Rack keeps the workout order, progression rule and exercise category visible so you know what comes next and why the next load, rep target or variation changes.

First four weeks

Week one is a calibration week for Rack Ramp 5x5. The target is to complete the prescribed work, learn the exercise order and finish each session with form you can repeat.

Week two should feel more organised. Rest periods, warmups and setup should be easier to judge, and substitutions should stay stable unless an exercise is clearly unsuitable.

Week three is where progression becomes useful. Add load, reps, pace or variation difficulty only when the previous target was completed properly. For this programme, the key emphasis is using heavy, light and medium days instead of forcing session-to-session jumps.

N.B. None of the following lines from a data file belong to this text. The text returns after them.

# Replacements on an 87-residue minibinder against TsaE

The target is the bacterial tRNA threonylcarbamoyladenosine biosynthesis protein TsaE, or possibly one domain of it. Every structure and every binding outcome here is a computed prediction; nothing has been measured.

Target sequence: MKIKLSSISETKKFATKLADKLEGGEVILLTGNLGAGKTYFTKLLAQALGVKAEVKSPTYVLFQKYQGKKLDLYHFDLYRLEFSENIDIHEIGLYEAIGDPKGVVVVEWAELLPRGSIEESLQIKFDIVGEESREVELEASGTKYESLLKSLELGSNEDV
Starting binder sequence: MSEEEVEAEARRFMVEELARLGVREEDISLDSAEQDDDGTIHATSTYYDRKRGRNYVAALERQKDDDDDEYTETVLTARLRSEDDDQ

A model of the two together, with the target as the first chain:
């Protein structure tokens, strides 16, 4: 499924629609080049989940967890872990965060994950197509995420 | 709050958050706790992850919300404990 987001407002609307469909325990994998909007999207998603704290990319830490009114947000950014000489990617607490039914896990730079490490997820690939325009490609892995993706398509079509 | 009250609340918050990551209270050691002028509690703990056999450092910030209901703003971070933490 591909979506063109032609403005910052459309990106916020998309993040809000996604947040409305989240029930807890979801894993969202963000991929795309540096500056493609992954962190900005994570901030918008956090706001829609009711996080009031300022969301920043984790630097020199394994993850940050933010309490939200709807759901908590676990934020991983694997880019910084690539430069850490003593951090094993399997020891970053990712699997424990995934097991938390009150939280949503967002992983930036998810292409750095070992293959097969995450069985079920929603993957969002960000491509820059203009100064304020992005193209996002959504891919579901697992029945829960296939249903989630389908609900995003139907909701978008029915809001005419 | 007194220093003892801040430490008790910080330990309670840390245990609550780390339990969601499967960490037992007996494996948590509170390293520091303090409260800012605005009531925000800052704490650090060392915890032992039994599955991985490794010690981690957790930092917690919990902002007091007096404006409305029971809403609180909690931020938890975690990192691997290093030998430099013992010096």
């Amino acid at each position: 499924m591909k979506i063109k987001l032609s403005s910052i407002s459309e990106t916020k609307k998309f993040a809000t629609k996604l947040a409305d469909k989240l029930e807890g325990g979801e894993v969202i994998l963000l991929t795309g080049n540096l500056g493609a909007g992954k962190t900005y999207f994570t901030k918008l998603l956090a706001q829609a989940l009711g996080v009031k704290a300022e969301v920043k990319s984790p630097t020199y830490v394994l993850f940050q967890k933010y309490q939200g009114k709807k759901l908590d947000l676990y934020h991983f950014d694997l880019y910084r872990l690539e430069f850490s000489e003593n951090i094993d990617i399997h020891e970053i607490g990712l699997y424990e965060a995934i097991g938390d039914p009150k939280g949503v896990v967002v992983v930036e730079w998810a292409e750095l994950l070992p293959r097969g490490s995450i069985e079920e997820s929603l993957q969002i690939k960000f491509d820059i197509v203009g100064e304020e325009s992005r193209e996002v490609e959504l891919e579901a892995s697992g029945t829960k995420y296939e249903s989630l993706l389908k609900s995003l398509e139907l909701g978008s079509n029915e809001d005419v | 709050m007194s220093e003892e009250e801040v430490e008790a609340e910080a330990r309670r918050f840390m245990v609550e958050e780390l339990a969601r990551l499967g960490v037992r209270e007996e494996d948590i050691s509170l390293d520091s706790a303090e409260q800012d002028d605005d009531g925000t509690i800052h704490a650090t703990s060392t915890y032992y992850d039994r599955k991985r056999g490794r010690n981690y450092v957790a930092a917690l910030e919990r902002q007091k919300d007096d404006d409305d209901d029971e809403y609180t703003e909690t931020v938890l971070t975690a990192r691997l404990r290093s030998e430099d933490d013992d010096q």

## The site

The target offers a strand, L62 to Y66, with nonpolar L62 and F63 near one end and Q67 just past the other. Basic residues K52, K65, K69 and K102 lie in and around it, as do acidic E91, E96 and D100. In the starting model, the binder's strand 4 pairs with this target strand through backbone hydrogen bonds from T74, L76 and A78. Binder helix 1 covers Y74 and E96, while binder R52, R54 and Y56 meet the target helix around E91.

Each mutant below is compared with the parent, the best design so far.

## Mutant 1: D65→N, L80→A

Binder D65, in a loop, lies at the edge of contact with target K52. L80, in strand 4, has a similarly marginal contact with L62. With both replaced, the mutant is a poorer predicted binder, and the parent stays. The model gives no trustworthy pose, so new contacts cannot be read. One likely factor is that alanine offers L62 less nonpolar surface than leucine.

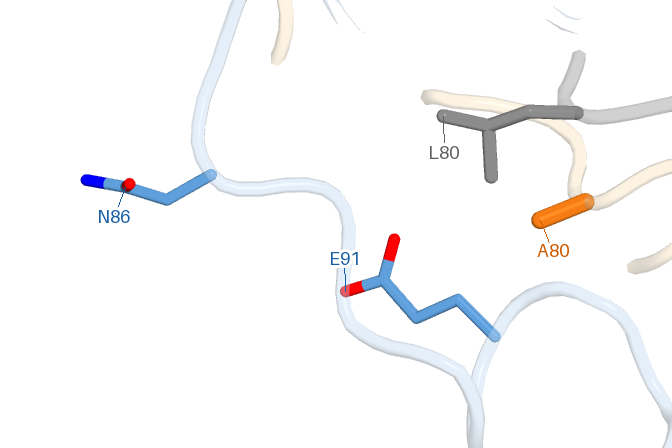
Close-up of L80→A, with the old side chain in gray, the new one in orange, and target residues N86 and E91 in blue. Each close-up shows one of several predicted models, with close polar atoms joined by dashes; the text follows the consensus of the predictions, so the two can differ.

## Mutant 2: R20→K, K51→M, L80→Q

Week four is the review point. If performance is improving and recovery is stable, continue. If several targets are failing at once, reduce the most expensive variable first: load, accessory volume, conditioning intensity or exercise difficulty.

FAQ

Is this Madcow?

It follows the same broad idea of ramped 5x5 and heavy/light/medium stress, but the app presents it in Rack language.

Is it for beginners?

Usually no. Beginners should use the simpler Rack Strength 5x5 first.

Are all sets the same weight?

No. Ramped 5x5 builds through sets toward a top set, unlike straight-across 5x5.

References

  1. American College of Sports Medicine. Progression Models in Resistance Training for Healthy Adults. Medicine & Science in Sports & Exercise. 2009.
  2. Grgic J, Schoenfeld BJ, Orazem J, Sabol F. Effects of resistance training performed to repetition failure or non-failure on muscular strength and hypertrophy. Journal of Sport and Health Science. 2022.
  3. Schoenfeld BJ, Grgic J, Krieger J. How many times per week should a muscle be trained to maximise muscle hypertrophy? Sports Medicine. 2019.